Una lucha cuerpo a cuerpo

Cada vez que he escrito de Elisa Séiquer, escultora, lo he hecho de forma emocionada; en varias ocasiones, siempre recordándola en la vanguardia de la doble pelea personal y artística. No nos ponemos de acuerdo del todo cuando en algún grupo la memoria se nos escapa hacia su obra, hacia su forma de ser, a algunos les pareciera dura de temperamento. Yo aprendí a dulcificarla, a verla de otra manera, mientras le posaba para el modelado de mi cabeza adolescente en el estudio que tuvo en el edificio del Teatro Romea, en un costado. En mi sentimiento también estaba la mirada como mujer; los cuatro años que me llevaba y mi ingenua visión de la vida acababa con cualquier atisbo romántico.

Y seguí viéndola como una sonata, como un preludio, como un nocturno al piano; con aquel calor de La Alberca cuando al pie de la mimosa amarilla de la casa de sus padres modelaba el retrato de mi hermano, y mi padre rodaba un corto que hoy es esencia del recuerdo y la memoria.

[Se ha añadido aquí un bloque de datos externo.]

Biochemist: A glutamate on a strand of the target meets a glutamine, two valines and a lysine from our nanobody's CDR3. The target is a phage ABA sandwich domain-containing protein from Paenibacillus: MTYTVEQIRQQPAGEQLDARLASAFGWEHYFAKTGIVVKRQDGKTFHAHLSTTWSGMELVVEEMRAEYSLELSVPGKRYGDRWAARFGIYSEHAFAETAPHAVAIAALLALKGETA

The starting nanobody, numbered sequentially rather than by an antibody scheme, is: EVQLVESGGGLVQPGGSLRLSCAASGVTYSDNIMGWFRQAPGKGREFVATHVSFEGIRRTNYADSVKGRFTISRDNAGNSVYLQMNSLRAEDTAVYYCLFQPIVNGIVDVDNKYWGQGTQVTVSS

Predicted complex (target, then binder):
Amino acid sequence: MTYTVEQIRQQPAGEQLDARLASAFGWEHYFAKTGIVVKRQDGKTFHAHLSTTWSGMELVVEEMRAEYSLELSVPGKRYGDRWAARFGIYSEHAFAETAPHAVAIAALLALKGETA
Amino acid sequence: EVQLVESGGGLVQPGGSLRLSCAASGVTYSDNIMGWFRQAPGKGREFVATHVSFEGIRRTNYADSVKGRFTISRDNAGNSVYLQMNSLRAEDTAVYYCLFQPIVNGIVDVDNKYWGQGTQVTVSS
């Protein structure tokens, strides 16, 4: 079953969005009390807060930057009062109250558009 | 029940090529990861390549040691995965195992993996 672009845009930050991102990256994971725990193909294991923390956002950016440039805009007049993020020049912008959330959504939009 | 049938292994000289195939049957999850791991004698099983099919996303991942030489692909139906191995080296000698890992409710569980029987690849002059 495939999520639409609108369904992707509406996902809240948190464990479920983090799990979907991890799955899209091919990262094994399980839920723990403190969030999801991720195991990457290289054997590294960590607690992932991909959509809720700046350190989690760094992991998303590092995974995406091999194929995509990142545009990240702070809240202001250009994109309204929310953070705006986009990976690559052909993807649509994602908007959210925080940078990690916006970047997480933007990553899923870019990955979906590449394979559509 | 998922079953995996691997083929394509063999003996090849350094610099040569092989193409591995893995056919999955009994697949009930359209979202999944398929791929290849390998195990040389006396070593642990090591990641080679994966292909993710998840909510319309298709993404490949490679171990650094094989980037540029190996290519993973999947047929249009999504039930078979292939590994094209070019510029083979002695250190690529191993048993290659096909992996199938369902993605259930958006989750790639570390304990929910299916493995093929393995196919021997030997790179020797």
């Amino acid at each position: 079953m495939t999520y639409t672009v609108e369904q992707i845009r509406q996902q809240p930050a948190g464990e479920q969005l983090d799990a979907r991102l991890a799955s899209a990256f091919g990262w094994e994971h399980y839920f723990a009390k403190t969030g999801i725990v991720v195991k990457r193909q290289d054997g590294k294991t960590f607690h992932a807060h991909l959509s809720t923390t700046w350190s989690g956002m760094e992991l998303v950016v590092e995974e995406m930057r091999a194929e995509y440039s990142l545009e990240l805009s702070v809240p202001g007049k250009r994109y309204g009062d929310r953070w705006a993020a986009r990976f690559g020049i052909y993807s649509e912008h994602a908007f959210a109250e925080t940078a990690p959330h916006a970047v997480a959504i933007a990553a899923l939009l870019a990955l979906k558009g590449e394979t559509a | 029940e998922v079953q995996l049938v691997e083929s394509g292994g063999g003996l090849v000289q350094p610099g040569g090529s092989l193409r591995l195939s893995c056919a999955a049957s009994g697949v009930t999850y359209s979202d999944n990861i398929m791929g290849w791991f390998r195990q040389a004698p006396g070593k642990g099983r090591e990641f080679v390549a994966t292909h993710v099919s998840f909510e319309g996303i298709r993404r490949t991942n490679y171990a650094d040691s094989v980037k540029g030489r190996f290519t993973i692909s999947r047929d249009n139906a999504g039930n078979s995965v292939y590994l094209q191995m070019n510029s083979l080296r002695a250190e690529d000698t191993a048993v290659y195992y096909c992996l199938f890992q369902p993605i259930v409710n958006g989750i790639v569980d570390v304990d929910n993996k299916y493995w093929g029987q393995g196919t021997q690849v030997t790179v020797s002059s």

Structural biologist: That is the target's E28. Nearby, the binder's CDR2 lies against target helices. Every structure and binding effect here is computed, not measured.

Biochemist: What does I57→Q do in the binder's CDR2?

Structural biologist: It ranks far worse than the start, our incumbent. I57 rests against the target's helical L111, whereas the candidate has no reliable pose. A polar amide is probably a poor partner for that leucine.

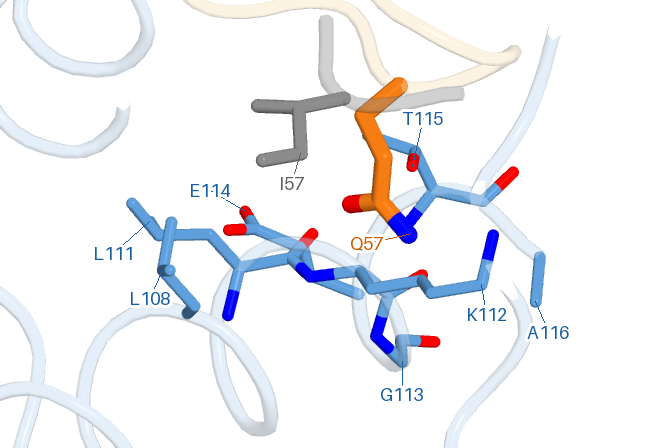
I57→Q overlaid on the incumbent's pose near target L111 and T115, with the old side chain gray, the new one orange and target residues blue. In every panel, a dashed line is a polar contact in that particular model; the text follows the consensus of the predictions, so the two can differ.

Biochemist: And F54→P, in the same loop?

Con los años fui entendiendo su pelea, su guerra artística, sus emociones; empecé a sentirla guerrillera de una sociedad crítica y desvencijada social y políticamente. Elisa tomó partido; en el arte y en sus apoyos a los ideales de izquierda.

Modelaba, dibujaba y daba clases; se partía el pecho con sus obras contra el barroco que imponía la tradición; sus dibujos estaban cerca de aquellos de Jardiel; sorprendía entonces y me sigo sorprendiendo ahora, añorándola. Fuimos amigos de verdad; yo aprendí mucho de ella, de su fortaleza de espíritu y ánimo, de su vanguardia, de sus trinchera. Aprendía a combatir, también artísticamente. Creo, sin pecar de inmodestia, que ella también me recordaría si viviera, contagiada por mi afición al grabado, cuando nos intercambiamos un aguafuerte de Baroja que le entusiasmaba.

Murió joven, a destiempo (si es que alguna vez se muriera a tiempo), desdichadamente para los que la quisimos. Aún hoy si me reencuentro con alguna de sus huellas de amor, reviento de alegría interior por compartir su memoria. Su casa de la Plaza de las Balsas, su excesiva algarabía juvenil; aquella larga conversación en la Plaza de San Bartolomé cuando fui comisario de Murcia en tres dimensiones en el ámbito de Contraparada. La veo a diario en casa en sus esculturas; la siento cercana y viva, como si no hubiera pasado nada entre nosotros, como si el infinito no existiera.